INPUT FOR THIS TASK:
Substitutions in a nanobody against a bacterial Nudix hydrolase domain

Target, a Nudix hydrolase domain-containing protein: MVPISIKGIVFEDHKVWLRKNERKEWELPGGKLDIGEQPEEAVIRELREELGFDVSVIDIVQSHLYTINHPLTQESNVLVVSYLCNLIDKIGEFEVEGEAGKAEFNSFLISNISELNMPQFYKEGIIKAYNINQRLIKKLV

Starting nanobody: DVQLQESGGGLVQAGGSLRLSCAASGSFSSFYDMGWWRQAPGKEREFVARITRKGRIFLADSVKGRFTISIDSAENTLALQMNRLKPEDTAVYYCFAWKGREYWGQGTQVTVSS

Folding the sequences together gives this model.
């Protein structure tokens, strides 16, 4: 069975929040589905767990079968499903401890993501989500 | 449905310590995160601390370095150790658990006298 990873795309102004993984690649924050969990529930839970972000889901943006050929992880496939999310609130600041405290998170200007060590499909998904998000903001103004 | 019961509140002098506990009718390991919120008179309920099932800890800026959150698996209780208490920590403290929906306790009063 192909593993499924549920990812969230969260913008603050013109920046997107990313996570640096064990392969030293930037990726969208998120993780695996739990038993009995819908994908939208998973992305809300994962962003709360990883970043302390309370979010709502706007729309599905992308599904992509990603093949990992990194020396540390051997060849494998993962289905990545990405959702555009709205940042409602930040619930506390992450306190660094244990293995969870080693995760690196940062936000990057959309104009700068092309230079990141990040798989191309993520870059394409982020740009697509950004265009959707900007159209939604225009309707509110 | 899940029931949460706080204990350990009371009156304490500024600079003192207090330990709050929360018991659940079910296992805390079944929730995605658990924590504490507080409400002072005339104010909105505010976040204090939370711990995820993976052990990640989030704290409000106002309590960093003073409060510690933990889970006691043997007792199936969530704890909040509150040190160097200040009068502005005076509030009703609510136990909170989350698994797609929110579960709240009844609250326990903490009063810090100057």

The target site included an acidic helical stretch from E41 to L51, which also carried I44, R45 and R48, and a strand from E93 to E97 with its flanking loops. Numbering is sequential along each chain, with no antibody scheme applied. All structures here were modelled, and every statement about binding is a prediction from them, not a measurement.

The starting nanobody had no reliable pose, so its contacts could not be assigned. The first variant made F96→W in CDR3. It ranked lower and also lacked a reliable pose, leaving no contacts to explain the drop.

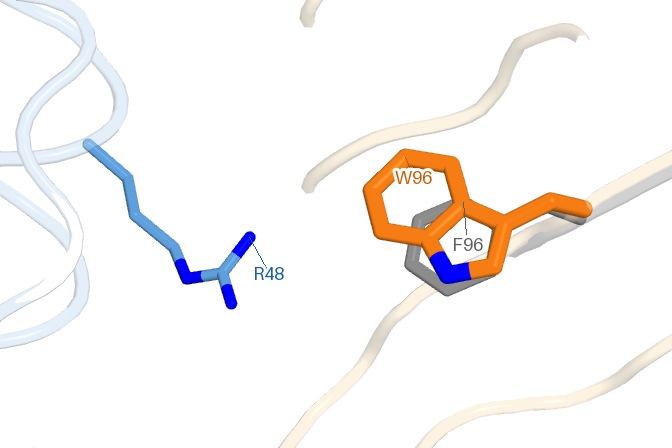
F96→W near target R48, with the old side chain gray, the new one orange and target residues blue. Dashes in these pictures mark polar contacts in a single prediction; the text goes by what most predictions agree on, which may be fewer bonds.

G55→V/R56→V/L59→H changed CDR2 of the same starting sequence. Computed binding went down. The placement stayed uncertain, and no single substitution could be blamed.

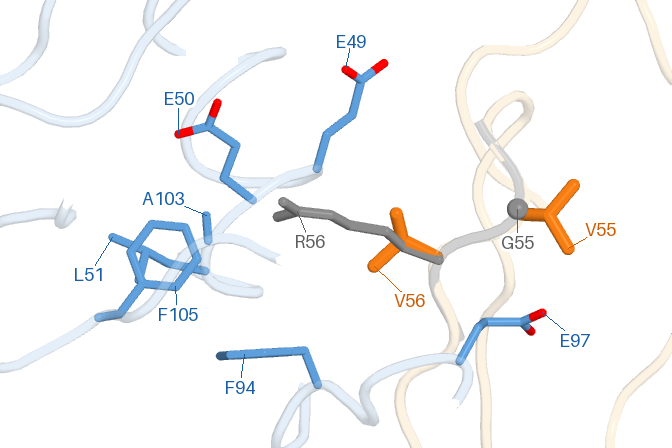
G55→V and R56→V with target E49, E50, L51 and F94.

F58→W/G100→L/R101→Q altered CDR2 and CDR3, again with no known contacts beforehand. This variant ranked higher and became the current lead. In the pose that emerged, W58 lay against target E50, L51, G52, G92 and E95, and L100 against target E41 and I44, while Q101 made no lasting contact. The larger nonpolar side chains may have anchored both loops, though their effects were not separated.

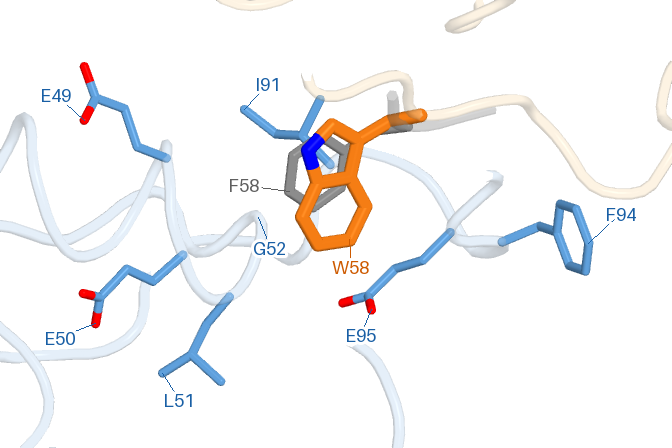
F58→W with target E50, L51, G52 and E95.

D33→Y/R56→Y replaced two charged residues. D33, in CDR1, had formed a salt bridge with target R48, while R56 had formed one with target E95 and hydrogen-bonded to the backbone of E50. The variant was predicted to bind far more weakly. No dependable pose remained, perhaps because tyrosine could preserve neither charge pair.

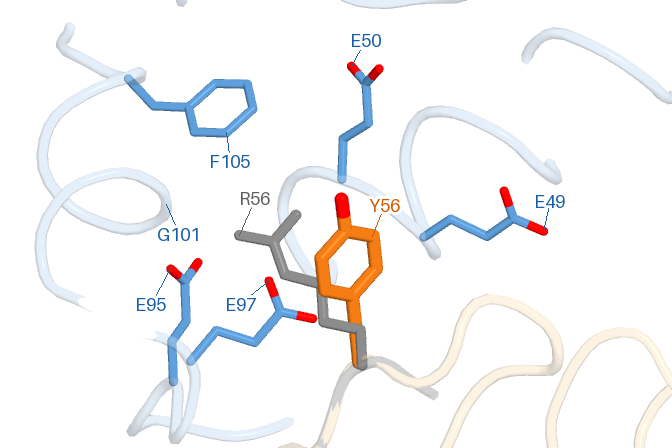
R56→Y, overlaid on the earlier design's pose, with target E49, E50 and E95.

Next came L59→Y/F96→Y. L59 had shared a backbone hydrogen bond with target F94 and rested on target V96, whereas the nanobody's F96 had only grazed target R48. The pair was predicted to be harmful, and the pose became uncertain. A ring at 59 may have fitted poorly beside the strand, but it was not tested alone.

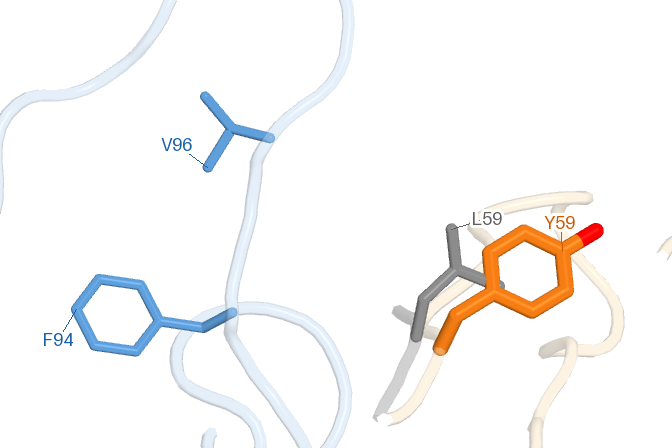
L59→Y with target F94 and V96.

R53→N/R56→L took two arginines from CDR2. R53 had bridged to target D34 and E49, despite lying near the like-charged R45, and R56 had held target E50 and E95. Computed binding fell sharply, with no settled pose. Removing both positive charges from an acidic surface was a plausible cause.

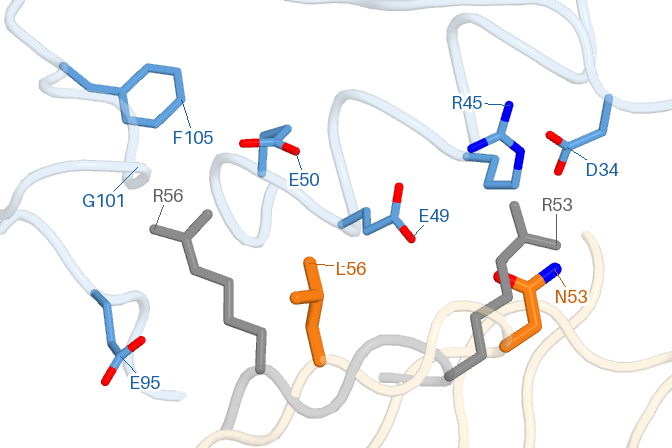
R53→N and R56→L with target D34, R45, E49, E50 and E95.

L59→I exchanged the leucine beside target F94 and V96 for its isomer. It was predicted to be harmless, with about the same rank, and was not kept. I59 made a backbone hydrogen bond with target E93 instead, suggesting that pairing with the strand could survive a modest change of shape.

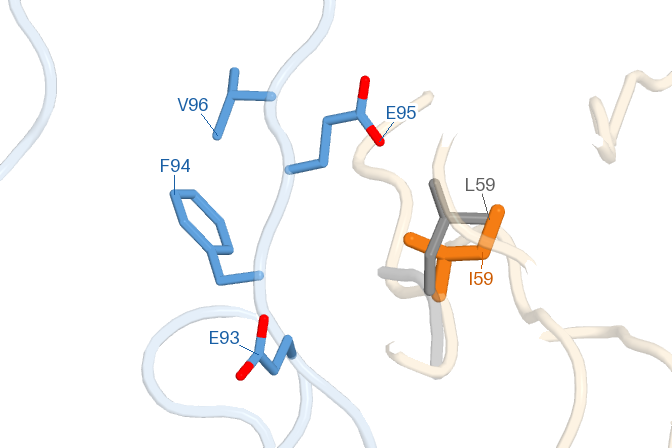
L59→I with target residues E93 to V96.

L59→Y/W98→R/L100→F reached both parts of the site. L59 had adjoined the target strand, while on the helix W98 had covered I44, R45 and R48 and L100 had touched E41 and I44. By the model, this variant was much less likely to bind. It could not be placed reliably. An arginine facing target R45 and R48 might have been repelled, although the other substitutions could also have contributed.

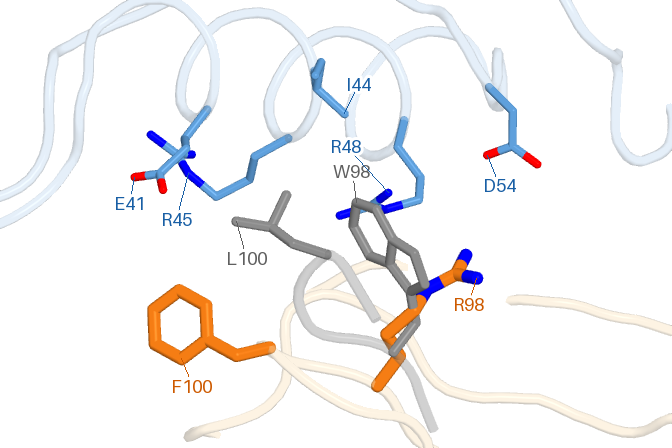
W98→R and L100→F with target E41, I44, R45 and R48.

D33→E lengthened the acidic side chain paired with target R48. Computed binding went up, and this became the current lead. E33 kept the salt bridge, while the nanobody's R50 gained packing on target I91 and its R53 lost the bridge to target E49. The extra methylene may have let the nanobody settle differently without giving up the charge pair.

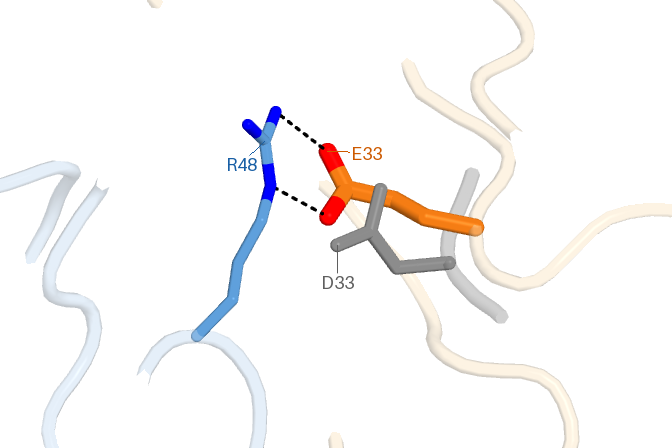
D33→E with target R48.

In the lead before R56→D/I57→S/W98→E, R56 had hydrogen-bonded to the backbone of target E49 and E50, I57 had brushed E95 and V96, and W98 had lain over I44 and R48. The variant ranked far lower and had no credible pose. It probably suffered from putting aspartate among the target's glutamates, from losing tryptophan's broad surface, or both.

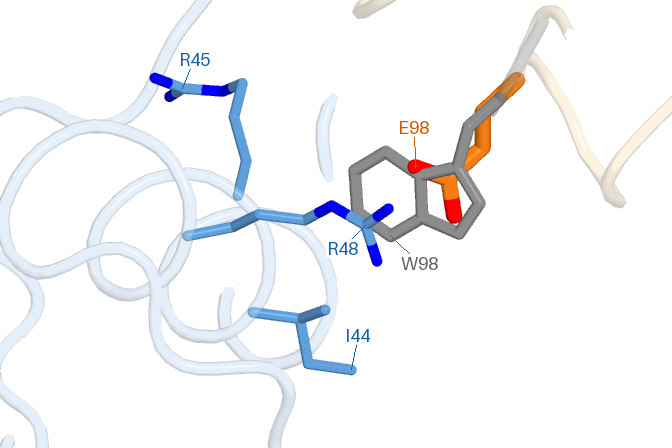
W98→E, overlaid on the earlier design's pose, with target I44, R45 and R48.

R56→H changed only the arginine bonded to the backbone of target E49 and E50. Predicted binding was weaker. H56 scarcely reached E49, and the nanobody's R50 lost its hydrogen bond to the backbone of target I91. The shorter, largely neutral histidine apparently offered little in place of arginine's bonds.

EXERCISE BRIEF:
Reproduce the listing word for word from its first line up to and including the line with "Folding the sequences". Give no other lines.

FINISHED EXERCISE:
Substitutions in a nanobody against a bacterial Nudix hydrolase domain

Target, a Nudix hydrolase domain-containing protein: MVPISIKGIVFEDHKVWLRKNERKEWELPGGKLDIGEQPEEAVIRELREELGFDVSVIDIVQSHLYTINHPLTQESNVLVVSYLCNLIDKIGEFEVEGEAGKAEFNSFLISNISELNMPQFYKEGIIKAYNINQRLIKKLV

Starting nanobody: DVQLQESGGGLVQAGGSLRLSCAASGSFSSFYDMGWWRQAPGKEREFVARITRKGRIFLADSVKGRFTISIDSAENTLALQMNRLKPEDTAVYYCFAWKGREYWGQGTQVTVSS

Folding the sequences together gives this model.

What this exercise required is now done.